**Work task**
Each line below that contains "probably" counts once; report the total and nothing more.

**Input**
>>
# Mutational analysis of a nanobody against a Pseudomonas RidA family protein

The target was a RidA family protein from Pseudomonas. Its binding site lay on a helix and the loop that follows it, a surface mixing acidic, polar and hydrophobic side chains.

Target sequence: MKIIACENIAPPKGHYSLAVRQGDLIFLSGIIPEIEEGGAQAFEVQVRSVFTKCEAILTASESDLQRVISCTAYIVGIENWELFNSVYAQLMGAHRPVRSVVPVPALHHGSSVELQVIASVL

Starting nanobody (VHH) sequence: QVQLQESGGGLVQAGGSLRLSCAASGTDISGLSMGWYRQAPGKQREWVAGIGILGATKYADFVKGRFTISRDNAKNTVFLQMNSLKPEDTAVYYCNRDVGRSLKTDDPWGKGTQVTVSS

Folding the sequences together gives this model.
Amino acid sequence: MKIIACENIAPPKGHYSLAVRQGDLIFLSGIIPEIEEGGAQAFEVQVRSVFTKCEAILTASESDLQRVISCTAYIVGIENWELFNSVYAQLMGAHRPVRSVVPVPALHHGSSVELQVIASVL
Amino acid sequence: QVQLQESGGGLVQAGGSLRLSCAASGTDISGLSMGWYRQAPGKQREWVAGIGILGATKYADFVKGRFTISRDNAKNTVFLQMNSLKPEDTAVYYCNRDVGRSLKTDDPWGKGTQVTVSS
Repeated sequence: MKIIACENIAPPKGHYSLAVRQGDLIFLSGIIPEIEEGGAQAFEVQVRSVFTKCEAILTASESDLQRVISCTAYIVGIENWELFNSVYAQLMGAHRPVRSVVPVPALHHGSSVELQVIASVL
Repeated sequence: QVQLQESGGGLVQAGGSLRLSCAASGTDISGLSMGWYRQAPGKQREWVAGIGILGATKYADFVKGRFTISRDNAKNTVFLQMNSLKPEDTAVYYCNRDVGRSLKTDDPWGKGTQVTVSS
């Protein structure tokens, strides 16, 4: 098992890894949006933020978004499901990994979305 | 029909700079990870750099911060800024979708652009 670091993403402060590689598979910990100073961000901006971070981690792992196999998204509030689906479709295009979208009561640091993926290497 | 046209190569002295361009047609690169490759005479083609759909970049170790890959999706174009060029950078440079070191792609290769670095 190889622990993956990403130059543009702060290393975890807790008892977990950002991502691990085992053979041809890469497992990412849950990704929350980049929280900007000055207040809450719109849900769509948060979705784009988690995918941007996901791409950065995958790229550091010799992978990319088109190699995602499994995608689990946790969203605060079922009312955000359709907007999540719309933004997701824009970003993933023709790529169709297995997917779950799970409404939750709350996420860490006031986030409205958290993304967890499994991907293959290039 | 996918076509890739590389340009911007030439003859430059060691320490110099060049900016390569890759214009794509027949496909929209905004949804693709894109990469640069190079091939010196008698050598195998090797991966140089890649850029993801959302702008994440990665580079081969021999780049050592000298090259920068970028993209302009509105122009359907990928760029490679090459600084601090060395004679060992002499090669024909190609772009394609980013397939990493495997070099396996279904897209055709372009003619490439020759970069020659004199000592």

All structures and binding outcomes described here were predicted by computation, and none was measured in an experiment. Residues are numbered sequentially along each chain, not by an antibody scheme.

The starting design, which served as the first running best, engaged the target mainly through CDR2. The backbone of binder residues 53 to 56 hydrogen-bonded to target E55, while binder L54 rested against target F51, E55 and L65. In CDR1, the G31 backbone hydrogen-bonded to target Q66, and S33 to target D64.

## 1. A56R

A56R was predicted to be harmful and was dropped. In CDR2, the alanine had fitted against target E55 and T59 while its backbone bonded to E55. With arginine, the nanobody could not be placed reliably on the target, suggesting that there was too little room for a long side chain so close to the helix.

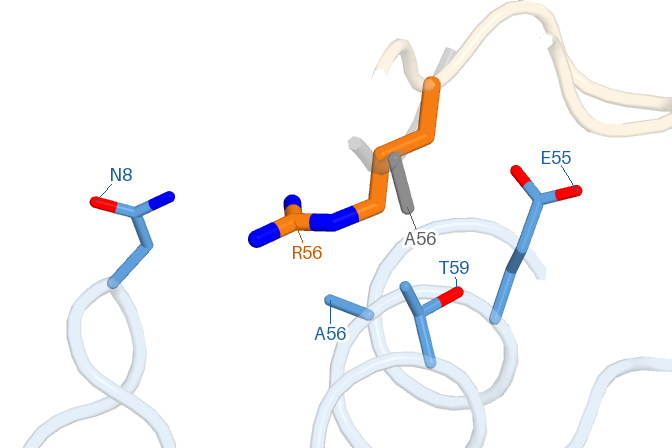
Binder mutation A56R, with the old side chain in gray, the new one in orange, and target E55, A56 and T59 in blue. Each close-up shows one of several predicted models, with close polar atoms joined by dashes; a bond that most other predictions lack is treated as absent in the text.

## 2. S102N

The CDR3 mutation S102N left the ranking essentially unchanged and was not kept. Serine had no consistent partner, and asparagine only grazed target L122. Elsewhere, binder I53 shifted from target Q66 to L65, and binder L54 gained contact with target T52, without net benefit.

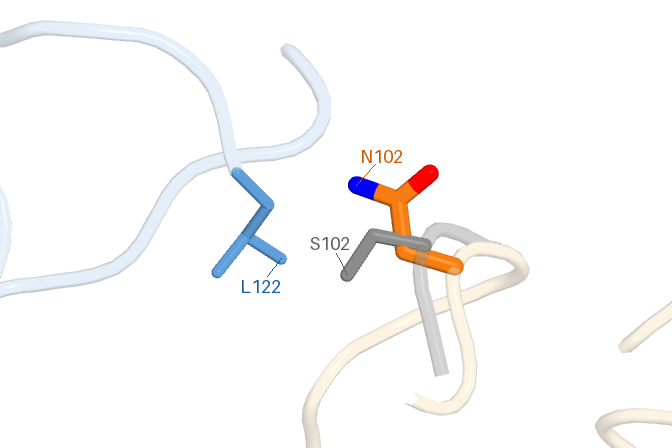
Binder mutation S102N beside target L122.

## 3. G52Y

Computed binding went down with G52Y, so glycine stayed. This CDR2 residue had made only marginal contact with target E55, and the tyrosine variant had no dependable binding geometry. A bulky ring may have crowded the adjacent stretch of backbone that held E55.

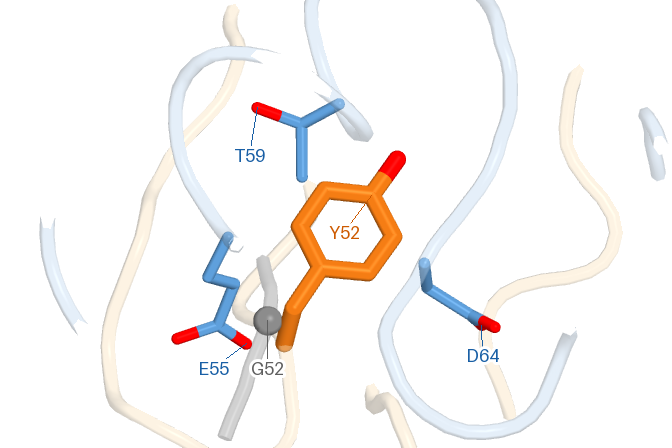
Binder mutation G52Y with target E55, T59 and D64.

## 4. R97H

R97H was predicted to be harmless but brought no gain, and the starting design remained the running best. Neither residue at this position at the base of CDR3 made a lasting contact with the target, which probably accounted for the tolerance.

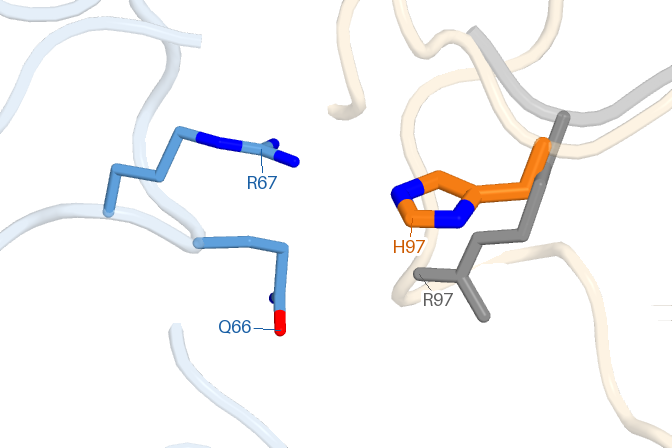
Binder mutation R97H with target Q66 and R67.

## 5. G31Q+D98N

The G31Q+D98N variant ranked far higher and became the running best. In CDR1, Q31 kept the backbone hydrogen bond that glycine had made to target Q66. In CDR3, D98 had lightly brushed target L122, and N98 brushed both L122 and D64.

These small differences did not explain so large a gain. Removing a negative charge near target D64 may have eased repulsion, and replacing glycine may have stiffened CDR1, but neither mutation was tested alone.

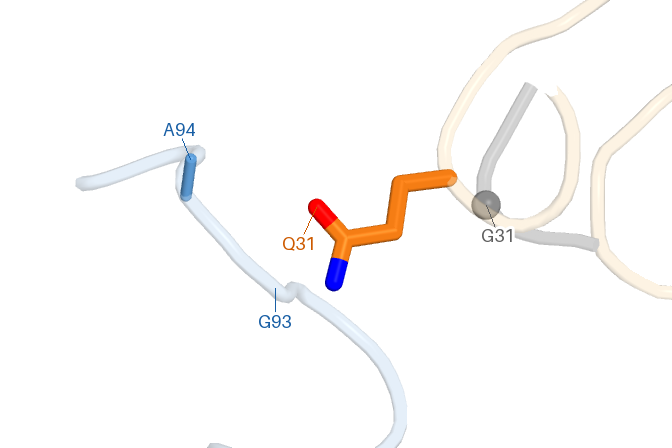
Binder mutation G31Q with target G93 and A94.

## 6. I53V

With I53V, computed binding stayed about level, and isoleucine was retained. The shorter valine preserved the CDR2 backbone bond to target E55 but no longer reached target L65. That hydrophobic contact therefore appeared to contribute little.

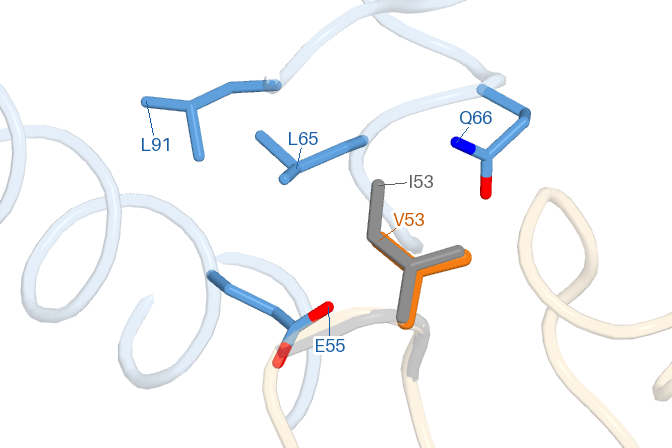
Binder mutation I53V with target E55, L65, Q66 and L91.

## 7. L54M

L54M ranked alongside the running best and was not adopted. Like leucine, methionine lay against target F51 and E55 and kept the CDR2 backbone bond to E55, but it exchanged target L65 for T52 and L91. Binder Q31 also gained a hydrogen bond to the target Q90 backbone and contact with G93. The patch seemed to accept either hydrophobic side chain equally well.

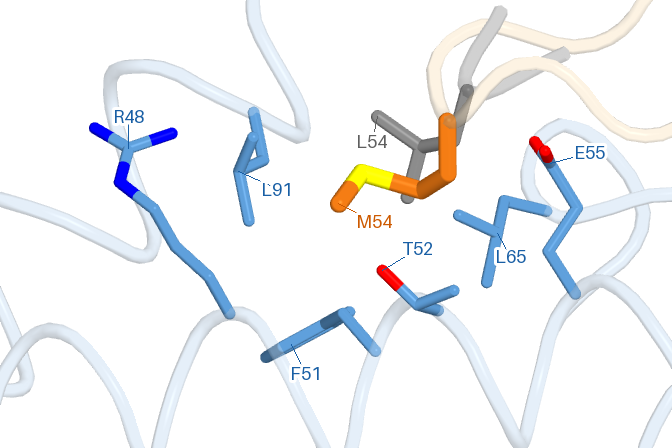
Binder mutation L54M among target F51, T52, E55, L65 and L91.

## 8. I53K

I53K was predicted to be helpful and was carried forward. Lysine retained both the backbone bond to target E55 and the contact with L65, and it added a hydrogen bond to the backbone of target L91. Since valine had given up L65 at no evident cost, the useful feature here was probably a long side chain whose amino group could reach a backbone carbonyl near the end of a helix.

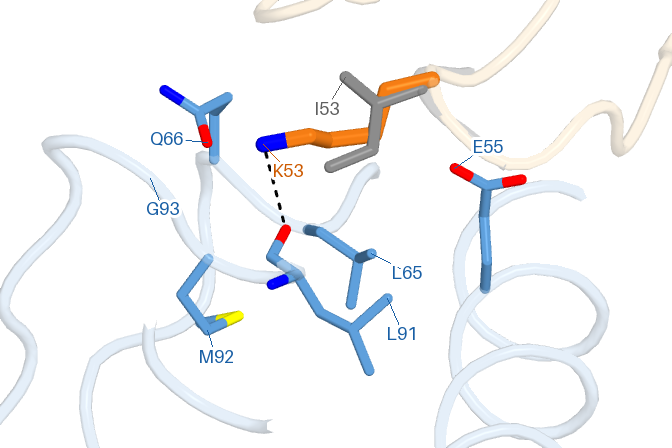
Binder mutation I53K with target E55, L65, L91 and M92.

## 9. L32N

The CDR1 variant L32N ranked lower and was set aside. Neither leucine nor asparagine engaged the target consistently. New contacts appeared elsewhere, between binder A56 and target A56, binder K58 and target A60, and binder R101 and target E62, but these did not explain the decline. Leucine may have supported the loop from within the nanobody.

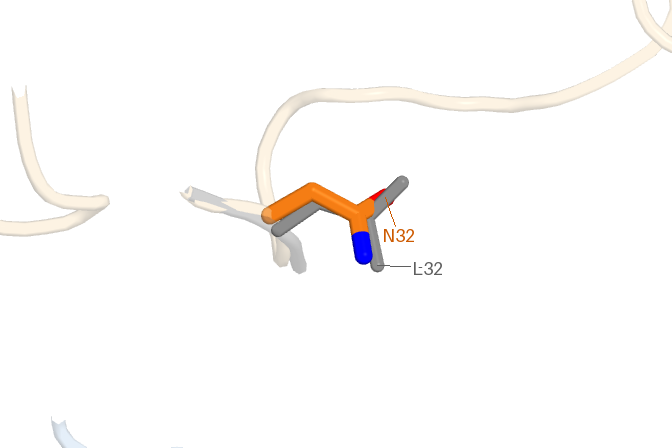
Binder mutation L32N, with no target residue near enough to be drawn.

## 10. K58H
<<
**Written reply**
2